» INSTRUCTIONS TO FOLLOW
A stretch of the entries below is to be set down exactly, running from the line with "## Around the" through the line with "Problem: Is binding", both included, and no other line.

» Collected data entries
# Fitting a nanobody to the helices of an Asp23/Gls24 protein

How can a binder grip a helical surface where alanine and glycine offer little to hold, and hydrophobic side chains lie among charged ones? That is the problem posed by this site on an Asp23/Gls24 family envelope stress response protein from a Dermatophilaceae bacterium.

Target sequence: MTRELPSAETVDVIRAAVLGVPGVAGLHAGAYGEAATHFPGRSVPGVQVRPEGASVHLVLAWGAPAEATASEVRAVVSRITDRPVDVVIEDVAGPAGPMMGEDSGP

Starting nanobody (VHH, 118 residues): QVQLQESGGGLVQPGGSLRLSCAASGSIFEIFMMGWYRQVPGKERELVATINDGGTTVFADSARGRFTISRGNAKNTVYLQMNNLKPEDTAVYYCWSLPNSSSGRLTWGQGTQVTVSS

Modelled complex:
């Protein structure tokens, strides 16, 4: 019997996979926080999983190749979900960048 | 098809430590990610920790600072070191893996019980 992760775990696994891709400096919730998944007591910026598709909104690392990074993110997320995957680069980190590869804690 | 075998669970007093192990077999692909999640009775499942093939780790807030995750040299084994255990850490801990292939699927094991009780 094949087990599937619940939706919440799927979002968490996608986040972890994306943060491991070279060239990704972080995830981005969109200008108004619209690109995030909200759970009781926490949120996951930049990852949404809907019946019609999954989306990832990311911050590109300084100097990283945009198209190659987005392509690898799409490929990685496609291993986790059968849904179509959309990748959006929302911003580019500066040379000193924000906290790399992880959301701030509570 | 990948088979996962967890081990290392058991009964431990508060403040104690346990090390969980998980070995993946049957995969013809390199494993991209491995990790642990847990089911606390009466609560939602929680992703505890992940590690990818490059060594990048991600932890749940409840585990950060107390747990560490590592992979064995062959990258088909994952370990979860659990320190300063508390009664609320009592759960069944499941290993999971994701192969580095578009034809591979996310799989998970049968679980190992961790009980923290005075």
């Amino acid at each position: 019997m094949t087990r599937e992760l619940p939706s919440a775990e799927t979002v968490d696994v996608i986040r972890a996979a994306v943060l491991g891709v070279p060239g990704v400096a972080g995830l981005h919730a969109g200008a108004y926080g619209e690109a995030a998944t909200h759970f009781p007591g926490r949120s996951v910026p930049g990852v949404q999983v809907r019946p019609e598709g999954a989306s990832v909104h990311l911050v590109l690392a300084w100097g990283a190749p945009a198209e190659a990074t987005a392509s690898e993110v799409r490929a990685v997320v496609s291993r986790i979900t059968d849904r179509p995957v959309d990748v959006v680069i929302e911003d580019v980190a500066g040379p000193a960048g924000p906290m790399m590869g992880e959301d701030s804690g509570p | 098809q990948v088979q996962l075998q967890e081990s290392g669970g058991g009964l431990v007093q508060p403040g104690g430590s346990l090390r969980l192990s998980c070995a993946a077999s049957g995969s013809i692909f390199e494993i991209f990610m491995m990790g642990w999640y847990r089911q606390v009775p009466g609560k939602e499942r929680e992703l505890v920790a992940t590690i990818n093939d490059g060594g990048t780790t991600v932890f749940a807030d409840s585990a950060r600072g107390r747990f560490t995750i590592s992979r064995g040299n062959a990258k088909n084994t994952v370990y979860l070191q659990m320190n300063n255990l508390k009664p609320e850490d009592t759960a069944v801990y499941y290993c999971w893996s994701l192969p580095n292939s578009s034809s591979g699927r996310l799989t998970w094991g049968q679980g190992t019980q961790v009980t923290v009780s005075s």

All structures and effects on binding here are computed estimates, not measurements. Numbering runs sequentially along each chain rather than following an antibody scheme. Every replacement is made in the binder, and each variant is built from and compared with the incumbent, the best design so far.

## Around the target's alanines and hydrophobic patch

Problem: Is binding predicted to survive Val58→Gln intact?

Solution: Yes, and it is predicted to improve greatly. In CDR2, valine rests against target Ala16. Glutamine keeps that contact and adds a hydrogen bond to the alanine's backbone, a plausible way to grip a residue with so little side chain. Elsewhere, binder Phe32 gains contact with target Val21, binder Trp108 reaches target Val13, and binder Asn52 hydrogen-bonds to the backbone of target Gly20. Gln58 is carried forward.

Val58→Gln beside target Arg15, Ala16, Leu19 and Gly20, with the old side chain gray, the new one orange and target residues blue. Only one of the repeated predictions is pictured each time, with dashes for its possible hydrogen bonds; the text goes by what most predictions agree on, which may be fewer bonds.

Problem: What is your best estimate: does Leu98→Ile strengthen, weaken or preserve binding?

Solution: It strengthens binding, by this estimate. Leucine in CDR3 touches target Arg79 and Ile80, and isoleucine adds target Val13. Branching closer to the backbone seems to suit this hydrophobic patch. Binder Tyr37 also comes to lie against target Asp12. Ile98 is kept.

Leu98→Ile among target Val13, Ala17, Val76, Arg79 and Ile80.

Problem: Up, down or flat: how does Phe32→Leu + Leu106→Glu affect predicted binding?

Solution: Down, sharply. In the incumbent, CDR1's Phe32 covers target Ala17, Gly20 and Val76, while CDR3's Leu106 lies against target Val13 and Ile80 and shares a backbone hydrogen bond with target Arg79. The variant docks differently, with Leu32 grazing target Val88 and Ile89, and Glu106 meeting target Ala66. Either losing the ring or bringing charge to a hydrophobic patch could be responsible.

» RESULT
## Around the target's alanines and hydrophobic patch

Problem: Is binding predicted to survive Val58→Gln intact?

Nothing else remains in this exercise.